Но теперь я слышу стук.

Быстро прихожу в себя, поднимаю сидение и опускаю окно. Полицейский направляет свет прямо мне в лицо.

— Где вы были сегодня вечером?

— Нигде.

— Куда собираетесь?

— Никуда… Я никуда не собираюсь, сэр.

— Пожалуйста, выйдете из машины.

Выхожу, все еще полусонный. Офицер просит меня пройтись по прямой линии, дает мне подышать в трубочку – там все плохо.

Затем он говорит, чтобы я убрал руки за спину, надевает «браслеты» и провожает в свой автомобиль, кладет руку на затылок и заталкивает на заднее сиденье.

Машина трогается, и я начинаю подозревать, что жизни конец. Я направляюсь в тюрьму и к тому времени, как оттуда выйду, всё, что я скрывал – вообще всё – станет явным.

Мои секреты раскроют.

Почти три года я был заложником сам у себя.

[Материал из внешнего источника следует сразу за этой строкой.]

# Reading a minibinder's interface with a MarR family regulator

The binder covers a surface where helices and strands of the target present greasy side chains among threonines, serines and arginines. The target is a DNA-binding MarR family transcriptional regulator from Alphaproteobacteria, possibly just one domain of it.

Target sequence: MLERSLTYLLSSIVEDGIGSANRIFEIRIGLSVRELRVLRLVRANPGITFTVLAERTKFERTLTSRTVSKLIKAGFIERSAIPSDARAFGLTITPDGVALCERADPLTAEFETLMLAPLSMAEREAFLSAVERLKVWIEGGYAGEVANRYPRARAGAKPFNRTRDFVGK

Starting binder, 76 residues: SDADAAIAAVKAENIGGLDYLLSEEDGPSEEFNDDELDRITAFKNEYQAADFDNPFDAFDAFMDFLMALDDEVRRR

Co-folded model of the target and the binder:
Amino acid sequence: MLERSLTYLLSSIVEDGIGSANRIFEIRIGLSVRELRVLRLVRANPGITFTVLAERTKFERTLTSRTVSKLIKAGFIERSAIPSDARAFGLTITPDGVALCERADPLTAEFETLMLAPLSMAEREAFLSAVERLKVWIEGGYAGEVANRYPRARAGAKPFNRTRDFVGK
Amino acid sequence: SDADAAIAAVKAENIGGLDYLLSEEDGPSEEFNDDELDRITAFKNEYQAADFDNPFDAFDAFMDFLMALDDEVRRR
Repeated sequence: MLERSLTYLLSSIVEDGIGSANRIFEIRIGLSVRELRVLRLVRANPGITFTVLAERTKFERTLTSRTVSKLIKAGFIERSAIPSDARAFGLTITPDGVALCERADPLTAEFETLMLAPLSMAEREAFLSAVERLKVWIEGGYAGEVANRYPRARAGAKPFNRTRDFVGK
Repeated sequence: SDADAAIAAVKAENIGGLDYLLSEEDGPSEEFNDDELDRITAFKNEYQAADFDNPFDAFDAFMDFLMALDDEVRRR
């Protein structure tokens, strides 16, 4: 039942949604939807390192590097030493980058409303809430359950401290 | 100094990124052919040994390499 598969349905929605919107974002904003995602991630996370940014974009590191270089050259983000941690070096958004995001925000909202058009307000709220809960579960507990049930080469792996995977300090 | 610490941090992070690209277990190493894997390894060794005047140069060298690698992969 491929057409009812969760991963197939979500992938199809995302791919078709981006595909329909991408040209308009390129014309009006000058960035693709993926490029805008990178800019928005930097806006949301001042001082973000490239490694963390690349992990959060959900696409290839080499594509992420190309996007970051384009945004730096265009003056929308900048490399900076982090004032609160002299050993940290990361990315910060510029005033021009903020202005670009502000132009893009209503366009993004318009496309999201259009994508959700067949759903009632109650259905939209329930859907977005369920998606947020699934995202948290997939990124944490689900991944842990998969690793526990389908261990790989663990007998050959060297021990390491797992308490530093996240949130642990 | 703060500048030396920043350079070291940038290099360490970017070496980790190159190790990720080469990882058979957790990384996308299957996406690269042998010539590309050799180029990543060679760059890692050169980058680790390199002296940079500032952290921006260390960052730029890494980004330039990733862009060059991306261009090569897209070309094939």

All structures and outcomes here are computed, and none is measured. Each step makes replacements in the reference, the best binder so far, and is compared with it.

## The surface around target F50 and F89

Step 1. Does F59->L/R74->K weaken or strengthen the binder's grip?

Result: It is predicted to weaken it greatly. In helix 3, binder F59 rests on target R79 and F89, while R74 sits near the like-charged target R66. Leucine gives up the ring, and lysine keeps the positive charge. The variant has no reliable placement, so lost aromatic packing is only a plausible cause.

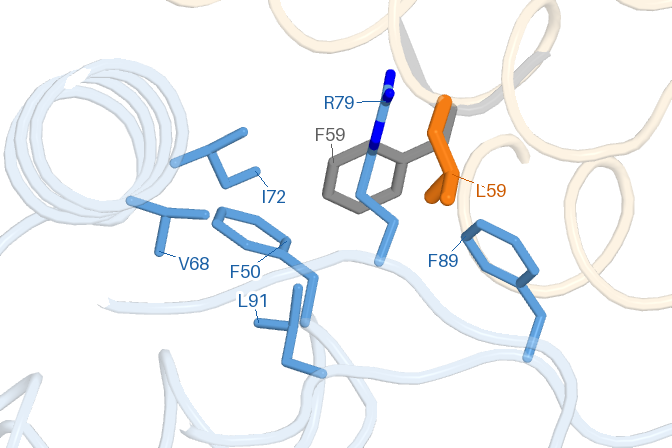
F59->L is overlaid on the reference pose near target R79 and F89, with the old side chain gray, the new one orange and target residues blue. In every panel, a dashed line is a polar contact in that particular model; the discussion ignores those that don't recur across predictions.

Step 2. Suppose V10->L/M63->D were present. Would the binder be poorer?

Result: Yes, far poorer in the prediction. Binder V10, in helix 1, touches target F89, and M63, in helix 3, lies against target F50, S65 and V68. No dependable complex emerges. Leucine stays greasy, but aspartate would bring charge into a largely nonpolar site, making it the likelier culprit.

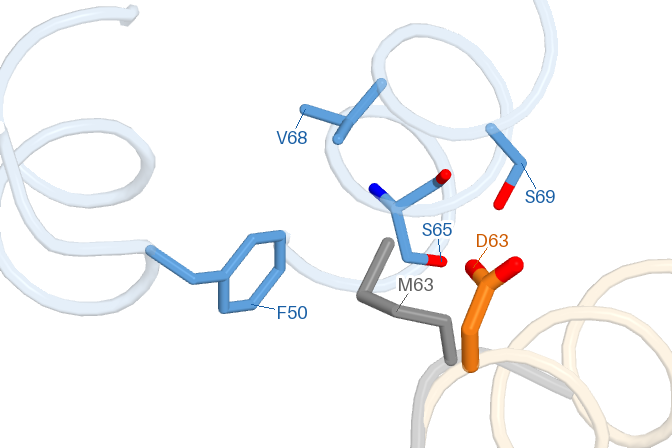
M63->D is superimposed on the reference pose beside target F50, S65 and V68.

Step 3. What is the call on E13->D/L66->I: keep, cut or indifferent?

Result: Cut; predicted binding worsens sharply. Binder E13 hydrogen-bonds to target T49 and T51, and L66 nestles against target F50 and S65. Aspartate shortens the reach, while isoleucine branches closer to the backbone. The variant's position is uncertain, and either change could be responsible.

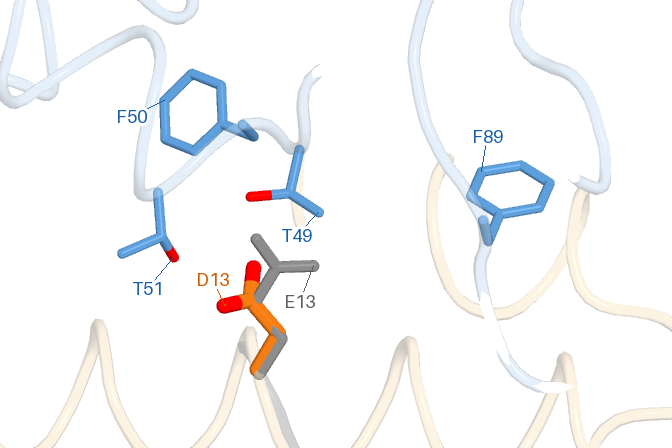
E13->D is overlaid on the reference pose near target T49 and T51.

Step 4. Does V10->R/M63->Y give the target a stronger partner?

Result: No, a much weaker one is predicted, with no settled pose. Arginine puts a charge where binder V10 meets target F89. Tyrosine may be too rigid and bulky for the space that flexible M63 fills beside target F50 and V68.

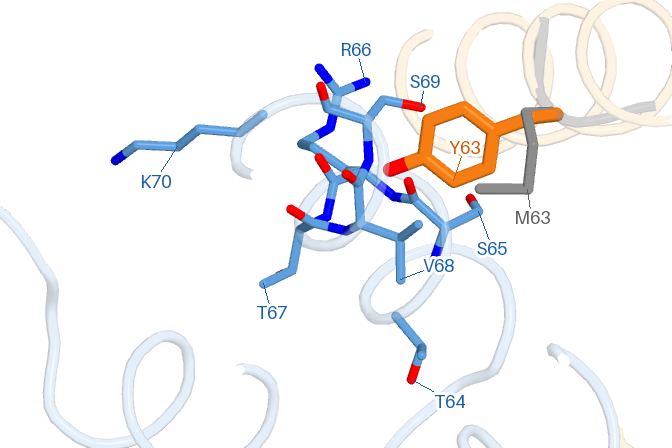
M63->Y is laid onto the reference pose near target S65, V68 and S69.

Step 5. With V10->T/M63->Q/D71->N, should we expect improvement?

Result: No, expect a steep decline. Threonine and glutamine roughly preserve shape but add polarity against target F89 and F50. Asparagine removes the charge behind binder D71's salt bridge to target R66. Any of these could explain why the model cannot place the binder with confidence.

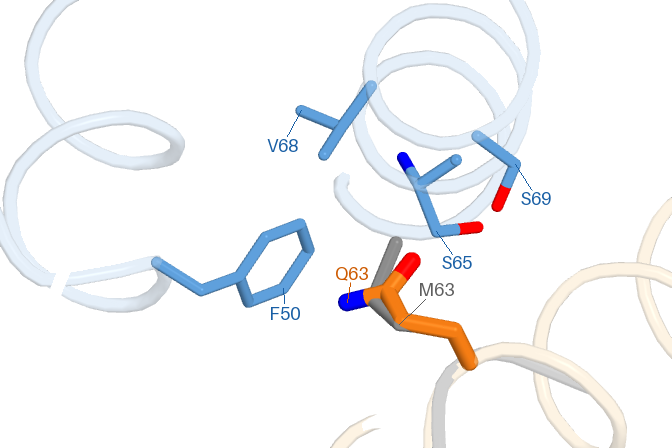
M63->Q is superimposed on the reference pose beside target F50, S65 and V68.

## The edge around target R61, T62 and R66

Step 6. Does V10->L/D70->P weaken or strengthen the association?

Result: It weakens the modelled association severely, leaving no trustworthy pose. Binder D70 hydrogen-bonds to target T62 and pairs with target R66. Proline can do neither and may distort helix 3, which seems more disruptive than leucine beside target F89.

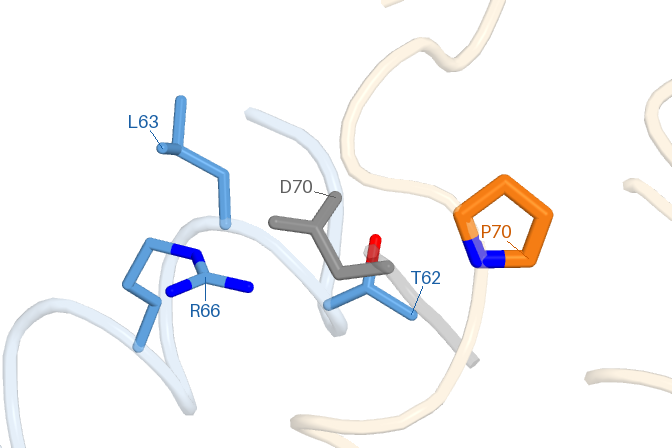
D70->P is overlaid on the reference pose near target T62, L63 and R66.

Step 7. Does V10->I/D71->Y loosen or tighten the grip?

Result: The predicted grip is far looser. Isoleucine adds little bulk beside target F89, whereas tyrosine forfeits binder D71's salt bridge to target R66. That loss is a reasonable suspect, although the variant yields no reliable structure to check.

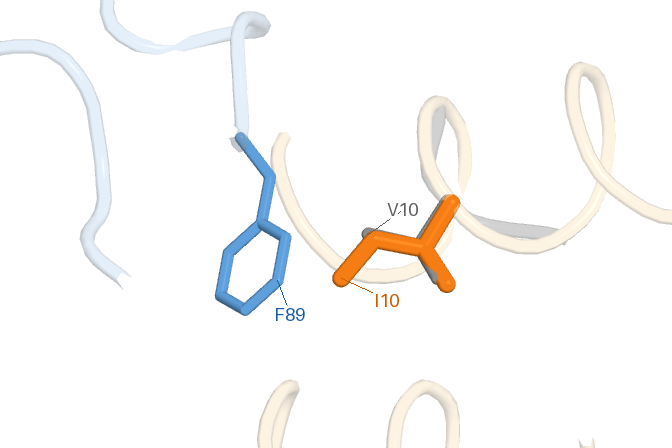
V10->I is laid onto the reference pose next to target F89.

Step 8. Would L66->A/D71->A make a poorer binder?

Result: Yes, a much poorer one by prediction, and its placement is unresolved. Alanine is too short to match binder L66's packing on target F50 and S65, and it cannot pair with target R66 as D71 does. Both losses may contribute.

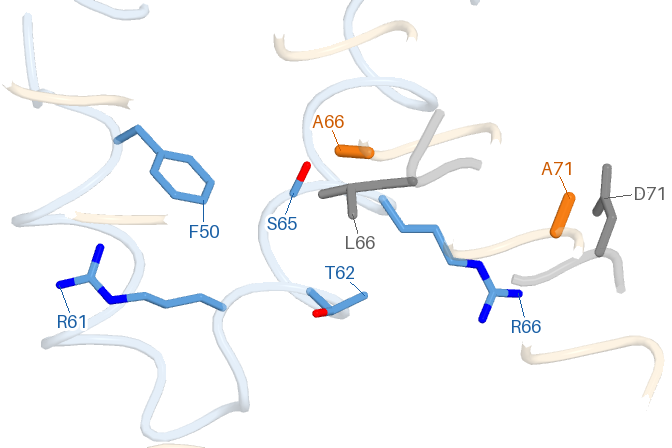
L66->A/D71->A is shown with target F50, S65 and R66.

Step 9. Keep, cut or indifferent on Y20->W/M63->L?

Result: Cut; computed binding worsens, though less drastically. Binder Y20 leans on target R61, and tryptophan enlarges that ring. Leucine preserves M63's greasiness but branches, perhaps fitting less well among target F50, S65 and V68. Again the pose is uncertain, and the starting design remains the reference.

Все началось в 2012-м, когда у меня по идее должен был быть определяющий карьеру сезон. «Тайтенс» выбрали меня в четвертом раунде драфта-2009, и я провел два приличных сезона, прежде чем выпасть из основы в 2011 году. Я почти не играл тогда. Приходилось работать на пределы человеческих возможностей, так как я понимал, что стоит на кону.

Моя карьера.

Я начал тренировочный лагерь в своей лучшей форме, в которой когда-либо находился. Я был готов показать «Титанам» и любой другой команде, которая проявляла интерес, что мне есть место в этой лиге. Что я могу играть.

Затем, уже по ходу лагеря, я надорвал сухожилие левой ноги, и все было кончено.

Сезон завершился, даже не начавшись.

Спросите любого, кто играл со мной, и он скажет, что моя уверенность, отношение к делу и настрой всегда соответствовали НФЛ. Да, я был достаточно одарен физически, но мне нравилось выкладываться без остатка. Я любил футбол так, что пока играл, не знал, что такое плохой день.

Именно поэтому, когда в сезоне-2012 я отправился на бровку с травмой колена, во мне что-то изменилось.

Без футбола я потерялся. Не знал, кем мне быть. Не чувствовал сам себя.

Я занимался процессом восстановления, чтобы вернуться в 2013-м. Несколько команд просматривали меня, но никакой конкретики за этим не последовало. И каждый раз, когда из той или иной команды мне говорили, что я недостаточно хорош для них, мне было больно. Я принимал это слишком близко к сердцу. Я начал задаваться вопросами. Сомневаться во всем. Спрашивать у себя: кто ты, Джеральд?

И единственный ответ, к которому я пришел… – это то, что я провалился.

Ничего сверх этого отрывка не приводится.